Me encuentro al borde de una colina, mirando una copia de la primera estribación de la cordillera que nace en mi barrio. Y entre ella y mi casa hay un arroyito que calca al Jaya de ahora. Sin embargo, sé de la lejanía y de un aspecto vinculante, aún mas poderoso que lo señalado. Que surge al ir a la farmacia, visitar el médico familiar, cumplir con la cita del especialista ó cuando es menester, internarme.

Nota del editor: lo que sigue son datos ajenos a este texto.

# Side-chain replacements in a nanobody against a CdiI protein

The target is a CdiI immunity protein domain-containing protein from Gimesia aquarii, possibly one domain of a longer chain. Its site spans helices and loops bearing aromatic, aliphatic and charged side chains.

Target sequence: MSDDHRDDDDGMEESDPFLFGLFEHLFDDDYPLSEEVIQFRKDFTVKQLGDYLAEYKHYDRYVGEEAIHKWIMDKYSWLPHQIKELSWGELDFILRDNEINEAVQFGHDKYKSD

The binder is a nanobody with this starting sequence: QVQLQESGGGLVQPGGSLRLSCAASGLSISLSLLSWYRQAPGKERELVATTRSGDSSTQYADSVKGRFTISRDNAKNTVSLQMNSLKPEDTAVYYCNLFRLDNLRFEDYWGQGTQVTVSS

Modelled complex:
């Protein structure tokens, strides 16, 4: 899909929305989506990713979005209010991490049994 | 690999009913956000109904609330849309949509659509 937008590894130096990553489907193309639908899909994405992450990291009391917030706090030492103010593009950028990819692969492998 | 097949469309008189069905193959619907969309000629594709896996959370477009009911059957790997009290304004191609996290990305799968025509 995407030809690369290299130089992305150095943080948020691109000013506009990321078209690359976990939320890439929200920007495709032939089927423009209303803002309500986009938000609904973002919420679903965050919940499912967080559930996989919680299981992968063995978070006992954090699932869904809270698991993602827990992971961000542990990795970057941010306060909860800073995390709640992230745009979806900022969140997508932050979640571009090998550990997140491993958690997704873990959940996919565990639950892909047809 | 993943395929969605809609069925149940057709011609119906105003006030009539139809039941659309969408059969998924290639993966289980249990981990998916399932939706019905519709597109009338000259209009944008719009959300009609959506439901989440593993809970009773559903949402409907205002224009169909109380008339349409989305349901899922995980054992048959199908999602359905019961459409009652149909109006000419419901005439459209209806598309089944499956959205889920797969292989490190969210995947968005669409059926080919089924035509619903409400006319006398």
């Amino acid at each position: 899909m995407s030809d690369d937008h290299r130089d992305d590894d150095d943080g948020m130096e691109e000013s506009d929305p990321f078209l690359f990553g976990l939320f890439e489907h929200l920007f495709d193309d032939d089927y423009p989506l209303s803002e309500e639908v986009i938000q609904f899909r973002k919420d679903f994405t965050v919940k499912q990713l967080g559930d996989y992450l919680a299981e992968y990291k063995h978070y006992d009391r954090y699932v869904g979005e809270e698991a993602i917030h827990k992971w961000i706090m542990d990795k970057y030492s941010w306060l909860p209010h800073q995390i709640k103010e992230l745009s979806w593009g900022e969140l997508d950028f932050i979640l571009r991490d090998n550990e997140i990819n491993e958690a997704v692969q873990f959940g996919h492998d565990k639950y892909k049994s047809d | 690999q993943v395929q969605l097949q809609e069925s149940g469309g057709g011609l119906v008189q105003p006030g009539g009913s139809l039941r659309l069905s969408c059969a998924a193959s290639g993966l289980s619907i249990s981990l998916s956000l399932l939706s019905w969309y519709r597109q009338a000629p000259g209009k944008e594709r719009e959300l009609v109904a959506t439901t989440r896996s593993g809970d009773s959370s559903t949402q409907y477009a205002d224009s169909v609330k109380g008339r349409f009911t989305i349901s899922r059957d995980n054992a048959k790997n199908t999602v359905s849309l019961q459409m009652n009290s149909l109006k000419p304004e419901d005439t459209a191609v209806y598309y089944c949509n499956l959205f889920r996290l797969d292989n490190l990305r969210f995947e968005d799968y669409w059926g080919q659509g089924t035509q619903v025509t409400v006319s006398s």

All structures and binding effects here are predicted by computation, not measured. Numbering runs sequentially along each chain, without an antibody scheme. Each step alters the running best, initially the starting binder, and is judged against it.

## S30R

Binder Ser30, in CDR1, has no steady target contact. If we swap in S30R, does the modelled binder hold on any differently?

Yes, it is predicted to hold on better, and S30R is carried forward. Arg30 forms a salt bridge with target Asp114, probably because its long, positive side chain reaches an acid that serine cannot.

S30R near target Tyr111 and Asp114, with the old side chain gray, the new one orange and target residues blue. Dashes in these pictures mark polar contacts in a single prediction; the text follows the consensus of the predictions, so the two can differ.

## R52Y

Y es lo que me tiene -elucubrando- día y noche: ya que en los lugares mencionados, me uno a gente, veinte años por encima de mi edad. Entonces viajo al pasado. Cuando nací en un bohío bajo los cuidados de una partera, en vez de un equipo de profesionales del ramo. Y comparo el seguimiento de aquí, con el de aquel tiempo con las embarazadas de mi pueblo. Y equiparo la alimentación de un feto aquí con el de otrora allá.
Relacionando el proceso seguido en mi rancho con este: un primer encuentro de preñadas, iniciado con un vaso de leche. Y al final recibir todas, una orden para granos, leche, jugos y cereales; redimible en cualquier bodega. Y esa inspección del recién nacido, para detectar cualquier vestigio de anomalía futura. Qué incluye, sí es necesario, un cambio del tipo de sangre.

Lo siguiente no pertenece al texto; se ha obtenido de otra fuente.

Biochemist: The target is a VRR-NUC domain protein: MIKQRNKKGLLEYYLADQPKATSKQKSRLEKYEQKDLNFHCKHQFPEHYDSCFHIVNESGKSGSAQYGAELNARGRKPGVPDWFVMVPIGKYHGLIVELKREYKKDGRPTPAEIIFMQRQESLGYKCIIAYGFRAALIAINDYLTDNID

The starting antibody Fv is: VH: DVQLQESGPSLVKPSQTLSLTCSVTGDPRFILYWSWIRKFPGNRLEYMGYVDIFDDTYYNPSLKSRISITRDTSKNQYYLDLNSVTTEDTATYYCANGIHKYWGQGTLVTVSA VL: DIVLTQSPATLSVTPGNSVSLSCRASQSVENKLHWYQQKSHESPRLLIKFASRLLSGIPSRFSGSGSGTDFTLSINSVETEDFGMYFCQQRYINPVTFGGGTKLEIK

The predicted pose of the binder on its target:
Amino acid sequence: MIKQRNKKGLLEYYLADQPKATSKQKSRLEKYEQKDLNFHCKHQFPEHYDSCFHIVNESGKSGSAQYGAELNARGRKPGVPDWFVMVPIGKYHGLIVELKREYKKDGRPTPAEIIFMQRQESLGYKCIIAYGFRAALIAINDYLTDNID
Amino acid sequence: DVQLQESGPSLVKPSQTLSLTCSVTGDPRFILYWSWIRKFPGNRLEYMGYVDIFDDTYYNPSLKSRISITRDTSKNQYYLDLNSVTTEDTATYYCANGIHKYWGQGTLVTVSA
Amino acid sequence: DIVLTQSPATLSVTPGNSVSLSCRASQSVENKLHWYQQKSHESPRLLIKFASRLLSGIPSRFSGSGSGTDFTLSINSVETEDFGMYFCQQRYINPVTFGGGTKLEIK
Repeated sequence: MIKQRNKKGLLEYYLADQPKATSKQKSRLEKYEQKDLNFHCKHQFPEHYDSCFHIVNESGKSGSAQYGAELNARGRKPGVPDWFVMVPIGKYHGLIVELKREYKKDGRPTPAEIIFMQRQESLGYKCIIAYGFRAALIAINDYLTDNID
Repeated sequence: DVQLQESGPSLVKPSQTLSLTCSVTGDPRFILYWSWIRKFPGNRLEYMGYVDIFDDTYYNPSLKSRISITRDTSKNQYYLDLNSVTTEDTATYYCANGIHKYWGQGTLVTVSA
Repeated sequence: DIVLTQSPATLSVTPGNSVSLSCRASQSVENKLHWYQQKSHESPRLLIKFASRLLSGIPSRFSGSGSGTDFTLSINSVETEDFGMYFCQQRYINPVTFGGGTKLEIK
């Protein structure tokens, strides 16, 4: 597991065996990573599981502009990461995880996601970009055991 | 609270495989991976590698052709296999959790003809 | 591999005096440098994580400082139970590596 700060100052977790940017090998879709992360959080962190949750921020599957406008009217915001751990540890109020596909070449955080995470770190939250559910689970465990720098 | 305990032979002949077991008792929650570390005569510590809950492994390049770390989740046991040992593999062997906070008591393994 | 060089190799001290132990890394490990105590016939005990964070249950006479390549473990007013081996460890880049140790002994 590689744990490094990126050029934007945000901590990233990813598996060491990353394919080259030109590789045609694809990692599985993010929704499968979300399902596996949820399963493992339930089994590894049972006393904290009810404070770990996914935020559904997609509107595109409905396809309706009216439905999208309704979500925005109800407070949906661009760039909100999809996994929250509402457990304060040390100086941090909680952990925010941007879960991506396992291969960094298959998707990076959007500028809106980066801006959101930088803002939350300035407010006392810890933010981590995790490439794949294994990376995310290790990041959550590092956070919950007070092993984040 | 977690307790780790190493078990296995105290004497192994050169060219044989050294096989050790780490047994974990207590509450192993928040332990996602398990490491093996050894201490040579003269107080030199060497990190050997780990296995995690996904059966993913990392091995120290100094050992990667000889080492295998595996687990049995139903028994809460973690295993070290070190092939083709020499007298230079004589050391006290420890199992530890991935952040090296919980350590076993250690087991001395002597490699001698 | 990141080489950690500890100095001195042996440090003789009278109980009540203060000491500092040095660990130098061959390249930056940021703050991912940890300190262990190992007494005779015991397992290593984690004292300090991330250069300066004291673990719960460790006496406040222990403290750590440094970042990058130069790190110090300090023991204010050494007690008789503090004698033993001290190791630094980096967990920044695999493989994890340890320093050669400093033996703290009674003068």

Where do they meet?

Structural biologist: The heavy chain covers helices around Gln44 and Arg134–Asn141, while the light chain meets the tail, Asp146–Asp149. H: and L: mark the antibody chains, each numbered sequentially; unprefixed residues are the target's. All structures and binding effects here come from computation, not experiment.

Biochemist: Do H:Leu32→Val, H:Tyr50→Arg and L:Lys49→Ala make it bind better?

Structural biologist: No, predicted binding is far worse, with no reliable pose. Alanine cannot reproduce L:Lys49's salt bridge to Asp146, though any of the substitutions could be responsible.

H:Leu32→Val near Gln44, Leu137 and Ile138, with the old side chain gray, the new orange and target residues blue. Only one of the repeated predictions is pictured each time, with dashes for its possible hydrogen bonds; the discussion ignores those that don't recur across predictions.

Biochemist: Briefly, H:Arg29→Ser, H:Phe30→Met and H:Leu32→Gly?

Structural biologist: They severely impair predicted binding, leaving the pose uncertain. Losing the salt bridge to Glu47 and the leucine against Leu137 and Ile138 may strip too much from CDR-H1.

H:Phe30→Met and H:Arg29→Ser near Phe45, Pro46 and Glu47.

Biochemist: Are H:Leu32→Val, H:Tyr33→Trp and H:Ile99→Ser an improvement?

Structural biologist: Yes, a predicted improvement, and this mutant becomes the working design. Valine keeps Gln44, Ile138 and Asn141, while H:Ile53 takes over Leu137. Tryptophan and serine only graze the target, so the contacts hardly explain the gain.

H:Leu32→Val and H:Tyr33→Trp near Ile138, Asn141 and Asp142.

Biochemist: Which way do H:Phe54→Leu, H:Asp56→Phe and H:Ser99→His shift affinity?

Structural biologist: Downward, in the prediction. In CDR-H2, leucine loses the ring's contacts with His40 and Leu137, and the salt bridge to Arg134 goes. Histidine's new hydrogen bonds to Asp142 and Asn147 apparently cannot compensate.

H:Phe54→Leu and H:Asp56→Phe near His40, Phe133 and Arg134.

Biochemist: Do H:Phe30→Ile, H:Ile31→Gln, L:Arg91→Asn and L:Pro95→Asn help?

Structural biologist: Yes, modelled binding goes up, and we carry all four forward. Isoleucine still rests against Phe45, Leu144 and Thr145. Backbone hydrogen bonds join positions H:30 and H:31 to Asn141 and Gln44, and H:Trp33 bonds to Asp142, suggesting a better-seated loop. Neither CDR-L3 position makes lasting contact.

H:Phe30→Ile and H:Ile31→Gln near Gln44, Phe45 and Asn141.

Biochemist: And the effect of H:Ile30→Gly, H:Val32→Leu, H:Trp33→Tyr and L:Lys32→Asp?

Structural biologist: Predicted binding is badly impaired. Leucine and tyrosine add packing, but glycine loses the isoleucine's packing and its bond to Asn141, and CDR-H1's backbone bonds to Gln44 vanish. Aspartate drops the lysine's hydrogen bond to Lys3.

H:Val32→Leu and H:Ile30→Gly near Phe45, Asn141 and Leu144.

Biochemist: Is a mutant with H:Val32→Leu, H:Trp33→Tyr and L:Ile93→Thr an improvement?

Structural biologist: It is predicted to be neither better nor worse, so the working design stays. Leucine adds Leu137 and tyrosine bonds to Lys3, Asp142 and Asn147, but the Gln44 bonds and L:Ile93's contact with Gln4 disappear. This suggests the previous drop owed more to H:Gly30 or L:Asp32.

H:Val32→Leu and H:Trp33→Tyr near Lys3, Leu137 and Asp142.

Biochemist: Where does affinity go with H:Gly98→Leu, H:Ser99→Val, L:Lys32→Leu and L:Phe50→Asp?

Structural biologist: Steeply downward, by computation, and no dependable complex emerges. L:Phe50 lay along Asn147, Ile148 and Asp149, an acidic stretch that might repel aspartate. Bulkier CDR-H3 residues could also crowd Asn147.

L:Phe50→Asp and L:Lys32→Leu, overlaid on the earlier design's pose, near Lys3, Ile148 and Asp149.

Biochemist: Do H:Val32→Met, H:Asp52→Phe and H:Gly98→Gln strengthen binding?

Y paso, mentalmente, a la alimentación escolar de los primeros tres lustros del niño. Y me desquician esas camas vacías, a menos de que se trate de accidentes, en los centros asistenciales. Que abren el archivo de mis visitas dominicales al San Vicente de Paúl. Un hospital a casa llena. Y vuelvo a ver las maltas morenas con los panes de agua llevados a los pacientes.

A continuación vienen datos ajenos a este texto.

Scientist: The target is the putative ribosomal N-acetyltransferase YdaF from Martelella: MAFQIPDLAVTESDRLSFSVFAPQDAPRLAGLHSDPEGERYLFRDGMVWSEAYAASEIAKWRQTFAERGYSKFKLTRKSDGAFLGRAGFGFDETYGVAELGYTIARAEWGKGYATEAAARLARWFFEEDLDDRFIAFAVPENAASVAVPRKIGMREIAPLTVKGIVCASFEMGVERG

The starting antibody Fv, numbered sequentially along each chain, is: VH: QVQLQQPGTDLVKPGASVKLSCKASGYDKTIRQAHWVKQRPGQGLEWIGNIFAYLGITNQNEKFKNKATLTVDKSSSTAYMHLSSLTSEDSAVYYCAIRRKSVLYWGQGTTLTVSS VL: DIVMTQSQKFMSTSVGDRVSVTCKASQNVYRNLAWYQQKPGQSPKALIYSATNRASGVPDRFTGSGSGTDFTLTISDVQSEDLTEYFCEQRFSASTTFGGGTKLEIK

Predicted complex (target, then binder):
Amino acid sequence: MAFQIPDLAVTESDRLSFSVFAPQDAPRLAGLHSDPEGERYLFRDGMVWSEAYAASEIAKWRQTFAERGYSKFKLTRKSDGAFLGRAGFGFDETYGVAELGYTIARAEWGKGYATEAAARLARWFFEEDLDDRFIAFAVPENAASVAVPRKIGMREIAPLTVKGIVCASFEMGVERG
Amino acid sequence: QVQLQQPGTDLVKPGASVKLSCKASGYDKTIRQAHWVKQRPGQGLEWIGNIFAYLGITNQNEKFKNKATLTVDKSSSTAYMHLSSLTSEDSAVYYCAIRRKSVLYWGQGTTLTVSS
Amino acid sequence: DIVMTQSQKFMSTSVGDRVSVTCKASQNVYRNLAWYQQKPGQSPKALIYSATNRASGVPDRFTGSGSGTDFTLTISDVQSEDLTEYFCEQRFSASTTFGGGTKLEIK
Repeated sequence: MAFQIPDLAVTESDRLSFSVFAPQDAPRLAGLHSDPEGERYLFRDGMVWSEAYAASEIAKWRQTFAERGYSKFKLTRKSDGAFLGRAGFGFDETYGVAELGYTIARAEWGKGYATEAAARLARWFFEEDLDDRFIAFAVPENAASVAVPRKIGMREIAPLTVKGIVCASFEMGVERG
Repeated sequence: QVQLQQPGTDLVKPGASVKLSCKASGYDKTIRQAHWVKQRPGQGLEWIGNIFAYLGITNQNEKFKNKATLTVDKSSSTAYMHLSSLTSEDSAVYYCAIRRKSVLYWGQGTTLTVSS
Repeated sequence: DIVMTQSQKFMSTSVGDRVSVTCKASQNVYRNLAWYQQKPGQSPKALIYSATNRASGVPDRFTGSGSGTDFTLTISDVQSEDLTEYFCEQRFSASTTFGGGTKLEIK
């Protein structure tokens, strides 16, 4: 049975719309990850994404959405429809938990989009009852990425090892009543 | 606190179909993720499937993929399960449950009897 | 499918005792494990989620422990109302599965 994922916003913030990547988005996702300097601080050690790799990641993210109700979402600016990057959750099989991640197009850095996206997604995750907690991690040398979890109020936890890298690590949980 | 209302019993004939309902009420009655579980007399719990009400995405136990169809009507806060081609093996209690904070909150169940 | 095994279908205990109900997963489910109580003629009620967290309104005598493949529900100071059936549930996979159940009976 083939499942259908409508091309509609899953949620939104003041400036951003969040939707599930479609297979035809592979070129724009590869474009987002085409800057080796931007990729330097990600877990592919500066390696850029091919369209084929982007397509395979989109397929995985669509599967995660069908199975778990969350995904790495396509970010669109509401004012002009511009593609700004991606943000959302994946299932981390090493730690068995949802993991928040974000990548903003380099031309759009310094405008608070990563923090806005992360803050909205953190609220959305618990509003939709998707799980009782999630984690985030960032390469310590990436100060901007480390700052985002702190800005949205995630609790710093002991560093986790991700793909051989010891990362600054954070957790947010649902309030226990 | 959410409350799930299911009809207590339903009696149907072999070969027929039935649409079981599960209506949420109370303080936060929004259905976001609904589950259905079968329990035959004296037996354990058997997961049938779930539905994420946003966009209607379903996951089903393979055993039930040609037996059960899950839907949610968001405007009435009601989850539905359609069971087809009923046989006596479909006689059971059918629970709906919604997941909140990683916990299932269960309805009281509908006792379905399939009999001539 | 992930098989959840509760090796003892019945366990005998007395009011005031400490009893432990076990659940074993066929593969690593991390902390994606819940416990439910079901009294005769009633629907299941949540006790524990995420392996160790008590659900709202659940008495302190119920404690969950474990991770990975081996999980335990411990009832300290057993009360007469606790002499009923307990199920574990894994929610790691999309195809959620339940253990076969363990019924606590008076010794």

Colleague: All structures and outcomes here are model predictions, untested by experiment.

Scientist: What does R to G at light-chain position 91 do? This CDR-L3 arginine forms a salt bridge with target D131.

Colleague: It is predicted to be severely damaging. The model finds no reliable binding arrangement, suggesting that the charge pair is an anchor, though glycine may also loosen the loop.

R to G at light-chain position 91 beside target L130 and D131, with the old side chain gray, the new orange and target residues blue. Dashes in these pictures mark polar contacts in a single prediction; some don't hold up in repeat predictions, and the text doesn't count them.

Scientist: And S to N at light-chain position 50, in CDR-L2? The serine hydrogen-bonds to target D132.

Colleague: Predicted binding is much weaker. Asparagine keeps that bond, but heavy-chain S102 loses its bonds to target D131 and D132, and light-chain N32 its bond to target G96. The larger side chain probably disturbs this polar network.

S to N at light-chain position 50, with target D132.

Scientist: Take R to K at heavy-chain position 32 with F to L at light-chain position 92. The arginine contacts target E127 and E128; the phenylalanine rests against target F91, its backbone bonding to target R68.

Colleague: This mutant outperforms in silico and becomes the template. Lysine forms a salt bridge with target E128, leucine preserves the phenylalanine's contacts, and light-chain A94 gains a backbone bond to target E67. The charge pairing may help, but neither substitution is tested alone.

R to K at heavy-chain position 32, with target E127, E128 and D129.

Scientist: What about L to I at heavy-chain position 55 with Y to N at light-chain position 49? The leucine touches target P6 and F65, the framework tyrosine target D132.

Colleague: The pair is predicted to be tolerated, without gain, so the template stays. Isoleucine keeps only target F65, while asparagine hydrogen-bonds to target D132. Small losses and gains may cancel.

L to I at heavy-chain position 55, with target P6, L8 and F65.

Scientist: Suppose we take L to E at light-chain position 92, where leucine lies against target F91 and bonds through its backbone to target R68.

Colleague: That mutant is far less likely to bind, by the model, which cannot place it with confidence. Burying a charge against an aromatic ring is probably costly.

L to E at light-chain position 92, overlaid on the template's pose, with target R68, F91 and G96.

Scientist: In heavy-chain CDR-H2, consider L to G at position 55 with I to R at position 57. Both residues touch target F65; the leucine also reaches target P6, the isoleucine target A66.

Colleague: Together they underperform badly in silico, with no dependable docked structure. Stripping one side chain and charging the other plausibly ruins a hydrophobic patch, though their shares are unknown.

Pero me aturde más lo que observo en el parqueo de mi farmacia, costándome mucho interpretarlo: y es ver bajar retorcidos ancianos de carros del año. ¡Qué en mi patria no manejarían ya, ni un triciclo! Y verlos bajar solos. Con desobedientes pasos a sus cerebros. Seres, más que octogenarios, todavía asiduos al ‘liquor store’. Cargando botellones, que desde la distancia, logran asombrarme.